» Description of the task: Restate all of the entries exactly, each line as it stands.

» Task inputs:
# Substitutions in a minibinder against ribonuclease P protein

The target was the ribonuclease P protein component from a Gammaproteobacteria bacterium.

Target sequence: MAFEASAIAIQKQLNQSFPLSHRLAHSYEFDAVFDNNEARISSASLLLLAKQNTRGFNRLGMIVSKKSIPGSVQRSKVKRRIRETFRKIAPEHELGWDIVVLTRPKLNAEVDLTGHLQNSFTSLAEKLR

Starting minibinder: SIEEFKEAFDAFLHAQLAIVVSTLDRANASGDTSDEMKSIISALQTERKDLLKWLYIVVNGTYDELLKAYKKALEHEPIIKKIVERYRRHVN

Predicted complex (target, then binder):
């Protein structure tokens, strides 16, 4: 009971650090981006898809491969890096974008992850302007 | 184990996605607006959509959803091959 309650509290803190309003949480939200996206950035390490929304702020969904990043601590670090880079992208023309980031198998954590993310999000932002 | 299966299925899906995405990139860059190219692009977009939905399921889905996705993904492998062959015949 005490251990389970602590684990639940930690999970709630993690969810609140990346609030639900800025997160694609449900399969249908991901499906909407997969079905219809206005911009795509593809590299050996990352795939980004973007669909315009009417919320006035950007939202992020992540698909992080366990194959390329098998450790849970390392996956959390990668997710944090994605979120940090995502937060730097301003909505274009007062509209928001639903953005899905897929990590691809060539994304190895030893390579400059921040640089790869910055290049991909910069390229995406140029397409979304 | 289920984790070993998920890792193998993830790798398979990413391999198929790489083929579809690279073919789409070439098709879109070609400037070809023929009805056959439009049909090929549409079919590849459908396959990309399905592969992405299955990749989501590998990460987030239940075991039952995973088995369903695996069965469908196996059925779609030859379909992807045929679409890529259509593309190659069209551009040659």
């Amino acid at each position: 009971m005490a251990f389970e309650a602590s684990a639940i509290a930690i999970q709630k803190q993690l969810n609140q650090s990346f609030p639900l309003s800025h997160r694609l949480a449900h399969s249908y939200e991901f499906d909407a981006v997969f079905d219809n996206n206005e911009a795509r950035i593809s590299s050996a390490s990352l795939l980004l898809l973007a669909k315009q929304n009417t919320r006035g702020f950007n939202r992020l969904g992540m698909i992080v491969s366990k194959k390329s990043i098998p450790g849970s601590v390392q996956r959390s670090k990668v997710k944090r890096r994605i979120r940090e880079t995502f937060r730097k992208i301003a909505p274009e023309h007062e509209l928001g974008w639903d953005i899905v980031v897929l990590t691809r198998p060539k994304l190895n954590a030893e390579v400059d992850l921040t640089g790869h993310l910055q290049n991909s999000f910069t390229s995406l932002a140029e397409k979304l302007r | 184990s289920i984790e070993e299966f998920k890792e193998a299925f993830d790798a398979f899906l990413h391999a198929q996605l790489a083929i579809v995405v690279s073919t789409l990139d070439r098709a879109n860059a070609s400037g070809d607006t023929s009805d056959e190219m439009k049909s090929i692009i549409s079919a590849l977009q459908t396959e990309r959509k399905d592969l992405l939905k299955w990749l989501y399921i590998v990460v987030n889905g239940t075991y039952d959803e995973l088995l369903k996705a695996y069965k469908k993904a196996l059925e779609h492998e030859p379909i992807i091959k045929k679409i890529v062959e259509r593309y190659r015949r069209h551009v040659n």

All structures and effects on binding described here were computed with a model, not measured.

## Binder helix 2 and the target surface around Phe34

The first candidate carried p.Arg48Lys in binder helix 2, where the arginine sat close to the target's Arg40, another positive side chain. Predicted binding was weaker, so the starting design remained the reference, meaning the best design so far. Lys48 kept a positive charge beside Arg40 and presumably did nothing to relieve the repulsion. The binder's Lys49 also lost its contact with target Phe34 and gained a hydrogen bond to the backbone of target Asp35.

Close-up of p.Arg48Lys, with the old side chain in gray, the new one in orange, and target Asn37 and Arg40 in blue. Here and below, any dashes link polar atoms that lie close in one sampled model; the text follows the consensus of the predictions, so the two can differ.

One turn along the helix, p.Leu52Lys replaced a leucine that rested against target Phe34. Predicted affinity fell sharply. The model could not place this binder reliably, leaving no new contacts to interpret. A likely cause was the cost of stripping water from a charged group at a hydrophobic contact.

» Exercise result:
# Substitutions in a minibinder against ribonuclease P protein

The target was the ribonuclease P protein component from a Gammaproteobacteria bacterium.

Target sequence: MAFEASAIAIQKQLNQSFPLSHRLAHSYEFDAVFDNNEARISSASLLLLAKQNTRGFNRLGMIVSKKSIPGSVQRSKVKRRIRETFRKIAPEHELGWDIVVLTRPKLNAEVDLTGHLQNSFTSLAEKLR

Starting minibinder: SIEEFKEAFDAFLHAQLAIVVSTLDRANASGDTSDEMKSIISALQTERKDLLKWLYIVVNGTYDELLKAYKKALEHEPIIKKIVERYRRHVN

Predicted complex (target, then binder):
């Protein structure tokens, strides 16, 4: 009971650090981006898809491969890096974008992850302007 | 184990996605607006959509959803091959 309650509290803190309003949480939200996206950035390490929304702020969904990043601590670090880079992208023309980031198998954590993310999000932002 | 299966299925899906995405990139860059190219692009977009939905399921889905996705993904492998062959015949 005490251990389970602590684990639940930690999970709630993690969810609140990346609030639900800025997160694609449900399969249908991901499906909407997969079905219809206005911009795509593809590299050996990352795939980004973007669909315009009417919320006035950007939202992020992540698909992080366990194959390329098998450790849970390392996956959390990668997710944090994605979120940090995502937060730097301003909505274009007062509209928001639903953005899905897929990590691809060539994304190895030893390579400059921040640089790869910055290049991909910069390229995406140029397409979304 | 289920984790070993998920890792193998993830790798398979990413391999198929790489083929579809690279073919789409070439098709879109070609400037070809023929009805056959439009049909090929549409079919590849459908396959990309399905592969992405299955990749989501590998990460987030239940075991039952995973088995369903695996069965469908196996059925779609030859379909992807045929679409890529259509593309190659069209551009040659």
């Amino acid at each position: 009971m005490a251990f389970e309650a602590s684990a639940i509290a930690i999970q709630k803190q993690l969810n609140q650090s990346f609030p639900l309003s800025h997160r694609l949480a449900h399969s249908y939200e991901f499906d909407a981006v997969f079905d219809n996206n206005e911009a795509r950035i593809s590299s050996a390490s990352l795939l980004l898809l973007a669909k315009q929304n009417t919320r006035g702020f950007n939202r992020l969904g992540m698909i992080v491969s366990k194959k390329s990043i098998p450790g849970s601590v390392q996956r959390s670090k990668v997710k944090r890096r994605i979120r940090e880079t995502f937060r730097k992208i301003a909505p274009e023309h007062e509209l928001g974008w639903d953005i899905v980031v897929l990590t691809r198998p060539k994304l190895n954590a030893e390579v400059d992850l921040t640089g790869h993310l910055q290049n991909s999000f910069t390229s995406l932002a140029e397409k979304l302007r | 184990s289920i984790e070993e299966f998920k890792e193998a299925f993830d790798a398979f899906l990413h391999a198929q996605l790489a083929i579809v995405v690279s073919t789409l990139d070439r098709a879109n860059a070609s400037g070809d607006t023929s009805d056959e190219m439009k049909s090929i692009i549409s079919a590849l977009q459908t396959e990309r959509k399905d592969l992405l939905k299955w990749l989501y399921i590998v990460v987030n889905g239940t075991y039952d959803e995973l088995l369903k996705a695996y069965k469908k993904a196996l059925e779609h492998e030859p379909i992807i091959k045929k679409i890529v062959e259509r593309y190659r015949r069209h551009v040659n």

All structures and effects on binding described here were computed with a model, not measured.

## Binder helix 2 and the target surface around Phe34

The first candidate carried p.Arg48Lys in binder helix 2, where the arginine sat close to the target's Arg40, another positive side chain. Predicted binding was weaker, so the starting design remained the reference, meaning the best design so far. Lys48 kept a positive charge beside Arg40 and presumably did nothing to relieve the repulsion. The binder's Lys49 also lost its contact with target Phe34 and gained a hydrogen bond to the backbone of target Asp35.

Close-up of p.Arg48Lys, with the old side chain in gray, the new one in orange, and target Asn37 and Arg40 in blue. Here and below, any dashes link polar atoms that lie close in one sampled model; the text follows the consensus of the predictions, so the two can differ.

One turn along the helix, p.Leu52Lys replaced a leucine that rested against target Phe34. Predicted affinity fell sharply. The model could not place this binder reliably, leaving no new contacts to interpret. A likely cause was the cost of stripping water from a charged group at a hydrophobic contact.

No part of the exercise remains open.